这次宫廷晚宴,她代表乌苏,即使国弱,她也不能失了气势。
大齐皇帝,应该也会定下和亲人选。
阿依那双巧手已经为她敷上细腻的脂粉,朱色于手心化开,轻点于面,素白的小脸一下显得红润起来,眉似青黛,一双明眸秋水汪汪,唇不点而红,抹上胭脂后更是娇艳若滴。
月媞极少画如此正式的妆容,从镜中看去,那张明艳动人的脸,竟有几分不认识。
云鬓高挽,斜插上一根金玉发簪,并八宝缠枝金钗,缀上几朵闪烁的珠花,步摇坠下,微微轻晃如雨丝缥缈。

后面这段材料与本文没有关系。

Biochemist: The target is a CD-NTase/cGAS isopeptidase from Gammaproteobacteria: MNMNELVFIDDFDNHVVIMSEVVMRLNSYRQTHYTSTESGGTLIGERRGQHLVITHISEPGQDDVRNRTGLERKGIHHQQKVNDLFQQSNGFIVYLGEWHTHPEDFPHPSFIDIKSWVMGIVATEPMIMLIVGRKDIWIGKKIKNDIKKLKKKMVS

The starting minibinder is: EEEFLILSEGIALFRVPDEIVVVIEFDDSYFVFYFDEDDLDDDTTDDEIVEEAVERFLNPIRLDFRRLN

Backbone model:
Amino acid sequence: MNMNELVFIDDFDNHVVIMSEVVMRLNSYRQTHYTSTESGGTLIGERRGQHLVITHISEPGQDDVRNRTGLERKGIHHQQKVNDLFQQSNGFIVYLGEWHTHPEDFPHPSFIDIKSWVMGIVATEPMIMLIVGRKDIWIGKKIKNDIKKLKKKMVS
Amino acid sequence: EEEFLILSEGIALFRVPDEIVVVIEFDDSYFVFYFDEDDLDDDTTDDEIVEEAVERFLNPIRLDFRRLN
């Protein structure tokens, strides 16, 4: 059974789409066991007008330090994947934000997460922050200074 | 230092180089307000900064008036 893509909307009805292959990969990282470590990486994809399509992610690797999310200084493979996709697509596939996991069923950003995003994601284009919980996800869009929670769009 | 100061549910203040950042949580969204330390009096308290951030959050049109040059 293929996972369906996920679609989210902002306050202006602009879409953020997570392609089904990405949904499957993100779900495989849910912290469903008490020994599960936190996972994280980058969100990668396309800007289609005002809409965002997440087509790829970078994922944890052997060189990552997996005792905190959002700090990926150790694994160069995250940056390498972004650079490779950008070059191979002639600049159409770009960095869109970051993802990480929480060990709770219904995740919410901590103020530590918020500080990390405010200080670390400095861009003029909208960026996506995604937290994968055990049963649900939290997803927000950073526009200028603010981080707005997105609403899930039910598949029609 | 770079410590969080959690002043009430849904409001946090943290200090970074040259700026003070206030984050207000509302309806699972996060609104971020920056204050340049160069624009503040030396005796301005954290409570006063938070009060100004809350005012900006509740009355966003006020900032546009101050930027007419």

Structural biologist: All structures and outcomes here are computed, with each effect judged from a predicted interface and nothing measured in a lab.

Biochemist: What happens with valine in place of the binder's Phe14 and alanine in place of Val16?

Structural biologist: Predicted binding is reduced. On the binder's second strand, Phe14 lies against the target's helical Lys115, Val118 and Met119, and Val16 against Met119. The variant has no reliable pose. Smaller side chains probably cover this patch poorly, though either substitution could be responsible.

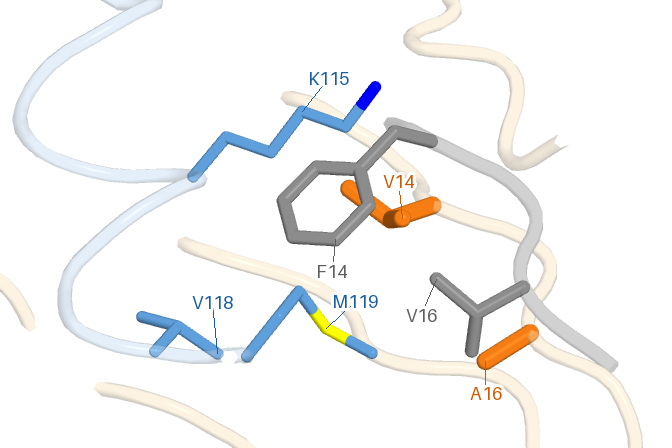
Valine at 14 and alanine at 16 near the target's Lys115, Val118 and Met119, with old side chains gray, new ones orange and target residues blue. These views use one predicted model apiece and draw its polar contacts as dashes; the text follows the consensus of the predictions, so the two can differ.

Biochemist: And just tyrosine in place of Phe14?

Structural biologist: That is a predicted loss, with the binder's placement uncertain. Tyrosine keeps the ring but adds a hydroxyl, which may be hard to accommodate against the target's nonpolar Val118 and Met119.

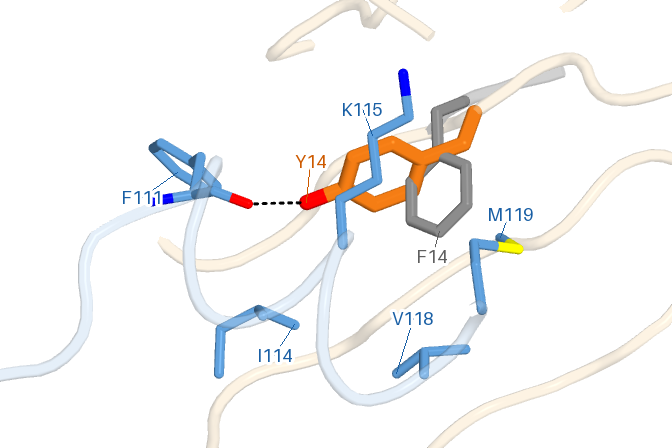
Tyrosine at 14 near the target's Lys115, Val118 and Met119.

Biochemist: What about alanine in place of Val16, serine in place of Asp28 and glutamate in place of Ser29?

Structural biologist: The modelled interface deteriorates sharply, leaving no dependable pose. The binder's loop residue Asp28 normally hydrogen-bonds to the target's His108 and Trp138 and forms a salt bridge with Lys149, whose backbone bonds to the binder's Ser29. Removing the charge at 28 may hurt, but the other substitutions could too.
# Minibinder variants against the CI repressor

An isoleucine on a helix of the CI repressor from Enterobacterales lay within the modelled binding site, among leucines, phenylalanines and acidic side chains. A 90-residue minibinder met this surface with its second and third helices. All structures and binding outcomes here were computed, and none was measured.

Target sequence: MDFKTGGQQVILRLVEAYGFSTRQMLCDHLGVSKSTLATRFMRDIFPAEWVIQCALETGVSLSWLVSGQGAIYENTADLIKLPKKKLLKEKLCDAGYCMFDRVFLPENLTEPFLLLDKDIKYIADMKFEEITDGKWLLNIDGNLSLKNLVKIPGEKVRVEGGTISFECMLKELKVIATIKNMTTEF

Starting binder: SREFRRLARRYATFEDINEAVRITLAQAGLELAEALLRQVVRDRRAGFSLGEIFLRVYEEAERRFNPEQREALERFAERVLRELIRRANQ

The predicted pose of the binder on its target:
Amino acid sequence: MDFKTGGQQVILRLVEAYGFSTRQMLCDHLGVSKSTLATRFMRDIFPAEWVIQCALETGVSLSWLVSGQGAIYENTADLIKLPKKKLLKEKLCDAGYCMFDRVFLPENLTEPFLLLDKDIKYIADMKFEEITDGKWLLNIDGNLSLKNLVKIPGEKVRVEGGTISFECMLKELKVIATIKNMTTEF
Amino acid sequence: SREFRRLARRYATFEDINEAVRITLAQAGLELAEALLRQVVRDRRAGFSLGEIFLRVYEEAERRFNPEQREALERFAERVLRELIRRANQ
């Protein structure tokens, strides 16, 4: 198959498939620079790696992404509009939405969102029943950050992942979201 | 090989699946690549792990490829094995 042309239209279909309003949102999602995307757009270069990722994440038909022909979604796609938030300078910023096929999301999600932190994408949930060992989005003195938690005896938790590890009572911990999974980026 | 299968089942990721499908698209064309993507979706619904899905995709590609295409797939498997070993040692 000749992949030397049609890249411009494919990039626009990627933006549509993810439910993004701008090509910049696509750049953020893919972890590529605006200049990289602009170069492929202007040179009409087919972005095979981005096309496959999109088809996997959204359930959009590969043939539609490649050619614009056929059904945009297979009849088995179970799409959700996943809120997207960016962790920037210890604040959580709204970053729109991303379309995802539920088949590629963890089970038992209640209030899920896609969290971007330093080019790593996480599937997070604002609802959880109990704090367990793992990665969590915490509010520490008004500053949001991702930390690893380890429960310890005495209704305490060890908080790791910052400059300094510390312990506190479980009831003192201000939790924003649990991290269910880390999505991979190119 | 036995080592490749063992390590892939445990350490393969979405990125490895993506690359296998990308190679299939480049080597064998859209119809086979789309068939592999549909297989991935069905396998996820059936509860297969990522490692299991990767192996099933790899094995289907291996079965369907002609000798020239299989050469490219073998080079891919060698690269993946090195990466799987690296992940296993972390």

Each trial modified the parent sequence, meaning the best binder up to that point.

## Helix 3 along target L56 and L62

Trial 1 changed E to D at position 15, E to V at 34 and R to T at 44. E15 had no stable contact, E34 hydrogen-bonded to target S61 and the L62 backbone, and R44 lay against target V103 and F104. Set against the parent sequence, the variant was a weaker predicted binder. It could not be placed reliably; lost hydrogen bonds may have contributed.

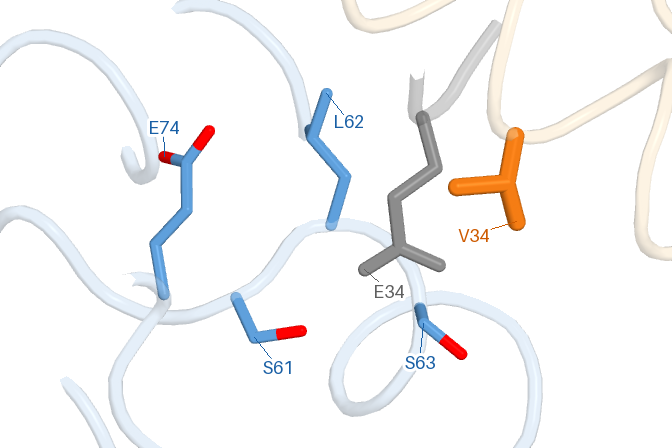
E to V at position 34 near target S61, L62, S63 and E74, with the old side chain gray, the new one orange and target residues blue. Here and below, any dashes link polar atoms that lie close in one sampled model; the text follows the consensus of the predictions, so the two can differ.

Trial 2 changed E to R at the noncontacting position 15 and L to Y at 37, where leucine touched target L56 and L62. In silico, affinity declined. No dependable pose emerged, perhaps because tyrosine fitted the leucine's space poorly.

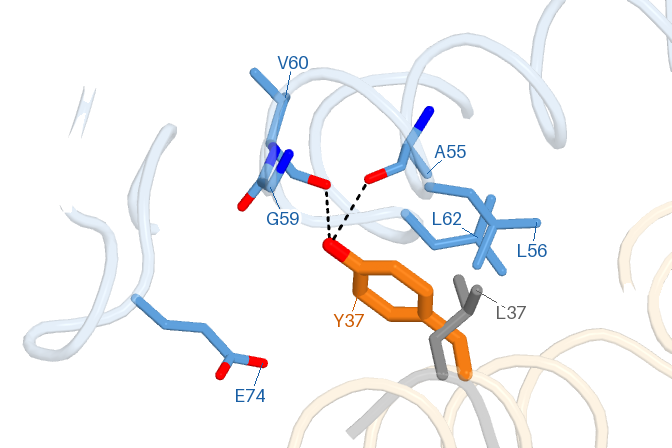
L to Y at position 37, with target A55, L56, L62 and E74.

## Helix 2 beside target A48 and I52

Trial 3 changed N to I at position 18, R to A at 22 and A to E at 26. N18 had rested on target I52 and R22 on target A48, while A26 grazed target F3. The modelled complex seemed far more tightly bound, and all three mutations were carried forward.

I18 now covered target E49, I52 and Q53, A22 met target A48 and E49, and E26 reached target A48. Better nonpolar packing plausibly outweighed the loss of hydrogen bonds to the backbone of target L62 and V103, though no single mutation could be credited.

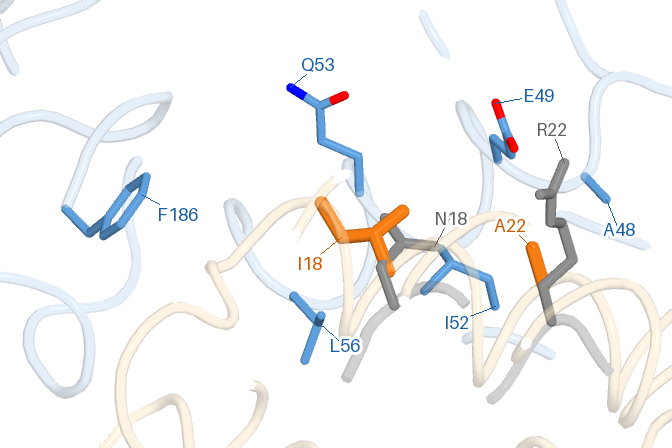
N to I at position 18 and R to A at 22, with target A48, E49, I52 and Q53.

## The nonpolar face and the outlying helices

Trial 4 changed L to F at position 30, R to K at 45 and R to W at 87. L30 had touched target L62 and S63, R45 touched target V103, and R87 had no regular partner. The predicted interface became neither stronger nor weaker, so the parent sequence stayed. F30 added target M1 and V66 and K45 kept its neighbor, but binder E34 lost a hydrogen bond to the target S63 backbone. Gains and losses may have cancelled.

再罩上华衫,金丝在袖边勾勒出精致的刺绣,深蓝色裙摆逶地,宛若夜空中星河流转。
不知过了多久,阿依终于完成每个步骤,再绕着检查一番,确保没有什么问题,发出由衷赞叹。
“公主真好看!”
即使日日待在一起,也还是会被公主的美貌折服。
“是阿依手巧。”月媞笑着夸她,眉眼弯弯如春光明媚。
粉黛未施时已是清绝无双,现今更是娇艳妩媚。
刘远在驿馆外候着,今日做了万全的准备,禁军开道,清除闲杂人等,必不会再发生昨日之事。
他恨恨想着。
突然眼前一亮!周边万物似乎都失了光华。
月媞出来了。
纵然昨日见过,知道这位公主并非凡人,但还是不免跟阿依一样惊了一番。
上了马车,一路畅通无阻,很快就达到宫门口。
换上软轿,朱红宫墙赫然在前,墙底斑驳的痕迹无声道着岁月悠长。
远远看去是高大宏伟的宫殿,黄色的琉璃瓦在光下莹莹闪光,飞檐翼翼,往下是漆红的柱子,无形中透露着威压。
宴会设于御花园中,春日时节百花齐放,竞相争妍。
款款而行,遗世独立。
未见其人,先听得一阵空谷铃响。
众人不动声色,或暗中关注,或侧目倾耳细待,安静得很。
深蓝衣影绕过花树,众人便见几只蝴蝶飞舞着停下。
“乌苏昭华公主到——”
随着内侍尖细的嗓音一传,众人倒吸一口冷气。
皇宫中从不缺乏美人,可长期以来,囿于宫中,见得多了看去就美得木讷,失了灵气。
此时一见,纵然在场大多都是女子,心神也不免被牵动了去。
“昭华见过各位。”
月媞施施一礼,众人笑颜打开自作回礼。
“公主,这边请。”
一旁的内侍将她带到属于她的位置上,高位上还空着。
一扫会中,座无虚席,看服饰打扮,都是位分高的嫔妃,隔了屏风还看到有前朝官员。
尚未开宴,她落座后,就听到一阵阵窃窃私语的声音。
月媞本无意注意落在她身上的目光,奈何感觉有几道过于强烈。
不经意往侧旁看去,一道不算善意的目光直直盯着她,毫不掩饰,与其他偷偷打量的全然不一样。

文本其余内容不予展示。